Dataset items

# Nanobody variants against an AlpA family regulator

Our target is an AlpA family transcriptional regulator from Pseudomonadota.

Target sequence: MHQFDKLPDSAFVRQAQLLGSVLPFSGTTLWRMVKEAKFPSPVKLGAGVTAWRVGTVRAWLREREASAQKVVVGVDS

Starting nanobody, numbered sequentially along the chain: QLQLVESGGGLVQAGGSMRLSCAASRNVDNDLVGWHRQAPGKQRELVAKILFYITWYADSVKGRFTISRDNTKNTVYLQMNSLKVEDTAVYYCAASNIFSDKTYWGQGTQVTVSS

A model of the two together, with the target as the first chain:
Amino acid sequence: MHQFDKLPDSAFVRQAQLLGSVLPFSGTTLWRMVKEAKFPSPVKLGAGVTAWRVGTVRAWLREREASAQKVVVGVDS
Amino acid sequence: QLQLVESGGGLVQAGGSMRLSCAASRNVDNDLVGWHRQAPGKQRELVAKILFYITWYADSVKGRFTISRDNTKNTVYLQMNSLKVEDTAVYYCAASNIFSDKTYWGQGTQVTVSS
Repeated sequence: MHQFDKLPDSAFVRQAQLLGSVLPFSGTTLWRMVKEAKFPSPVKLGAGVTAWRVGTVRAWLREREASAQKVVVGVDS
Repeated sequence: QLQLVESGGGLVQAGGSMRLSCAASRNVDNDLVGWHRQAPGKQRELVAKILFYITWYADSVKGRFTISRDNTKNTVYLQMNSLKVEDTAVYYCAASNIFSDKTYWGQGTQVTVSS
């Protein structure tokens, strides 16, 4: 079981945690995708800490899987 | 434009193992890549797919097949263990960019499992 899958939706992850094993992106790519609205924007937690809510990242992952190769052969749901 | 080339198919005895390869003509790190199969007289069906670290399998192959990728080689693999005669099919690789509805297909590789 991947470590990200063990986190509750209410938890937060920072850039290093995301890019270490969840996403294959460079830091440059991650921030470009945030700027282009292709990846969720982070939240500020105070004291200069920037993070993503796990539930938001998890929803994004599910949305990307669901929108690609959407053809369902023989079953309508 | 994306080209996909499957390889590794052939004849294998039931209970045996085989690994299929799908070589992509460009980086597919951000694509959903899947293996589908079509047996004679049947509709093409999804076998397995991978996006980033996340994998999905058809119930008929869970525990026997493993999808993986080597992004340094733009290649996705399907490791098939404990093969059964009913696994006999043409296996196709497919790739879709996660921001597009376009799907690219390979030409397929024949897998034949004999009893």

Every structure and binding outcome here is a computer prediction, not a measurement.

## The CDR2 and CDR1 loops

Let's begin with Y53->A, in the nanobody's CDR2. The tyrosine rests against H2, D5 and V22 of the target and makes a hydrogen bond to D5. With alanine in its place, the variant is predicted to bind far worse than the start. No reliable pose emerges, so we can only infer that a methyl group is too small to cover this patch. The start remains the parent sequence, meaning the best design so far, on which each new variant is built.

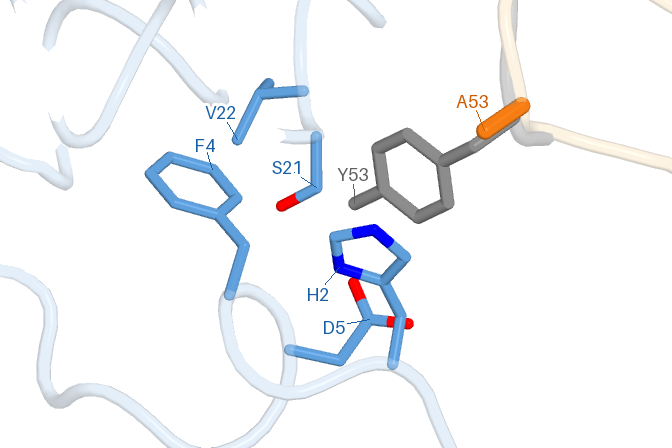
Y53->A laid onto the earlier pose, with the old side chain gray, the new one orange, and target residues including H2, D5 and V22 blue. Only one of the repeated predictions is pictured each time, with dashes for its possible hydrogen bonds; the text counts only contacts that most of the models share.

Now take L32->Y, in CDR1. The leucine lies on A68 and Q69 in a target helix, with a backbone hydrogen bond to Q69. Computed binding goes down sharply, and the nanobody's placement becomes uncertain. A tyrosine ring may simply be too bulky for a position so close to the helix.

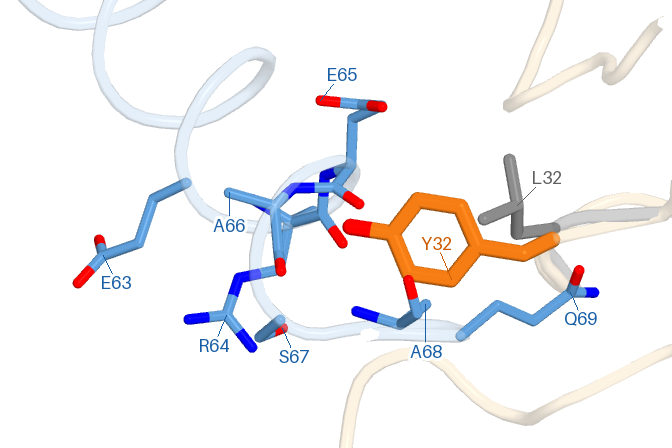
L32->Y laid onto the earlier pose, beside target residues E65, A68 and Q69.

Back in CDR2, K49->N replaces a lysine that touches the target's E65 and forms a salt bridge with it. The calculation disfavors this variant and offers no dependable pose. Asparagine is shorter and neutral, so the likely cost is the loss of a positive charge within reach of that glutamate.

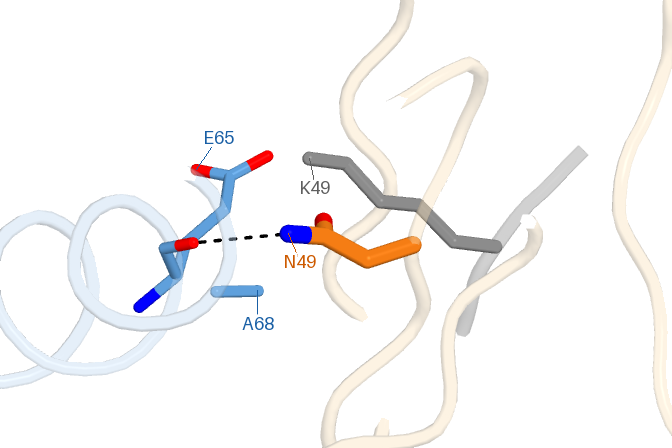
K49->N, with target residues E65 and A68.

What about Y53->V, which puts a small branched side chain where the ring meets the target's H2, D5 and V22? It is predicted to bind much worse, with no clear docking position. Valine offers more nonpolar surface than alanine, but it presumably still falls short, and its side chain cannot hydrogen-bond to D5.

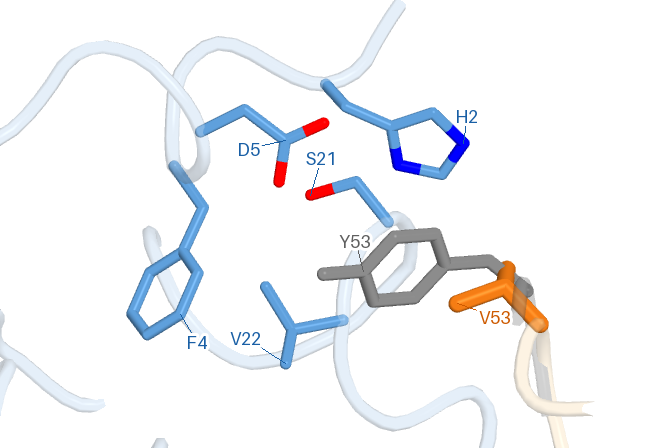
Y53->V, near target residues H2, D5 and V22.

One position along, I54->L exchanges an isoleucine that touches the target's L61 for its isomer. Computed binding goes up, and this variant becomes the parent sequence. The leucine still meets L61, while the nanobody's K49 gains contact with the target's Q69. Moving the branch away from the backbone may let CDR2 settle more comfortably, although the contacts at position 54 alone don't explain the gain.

- [THE TASK]: If a line in the records contains the word "MHQFDKLPDSAFVRQAQLLGSVLPFSGTTLWRMVKEAKFPSPVKLGAGVTAWRVGTVRAWLREREASAQKVVVGVDS", copy it.

- [OUTPUT OF THE TASK]:
Target sequence: MHQFDKLPDSAFVRQAQLLGSVLPFSGTTLWRMVKEAKFPSPVKLGAGVTAWRVGTVRAWLREREASAQKVVVGVDS
Amino acid sequence: MHQFDKLPDSAFVRQAQLLGSVLPFSGTTLWRMVKEAKFPSPVKLGAGVTAWRVGTVRAWLREREASAQKVVVGVDS
Repeated sequence: MHQFDKLPDSAFVRQAQLLGSVLPFSGTTLWRMVKEAKFPSPVKLGAGVTAWRVGTVRAWLREREASAQKVVVGVDS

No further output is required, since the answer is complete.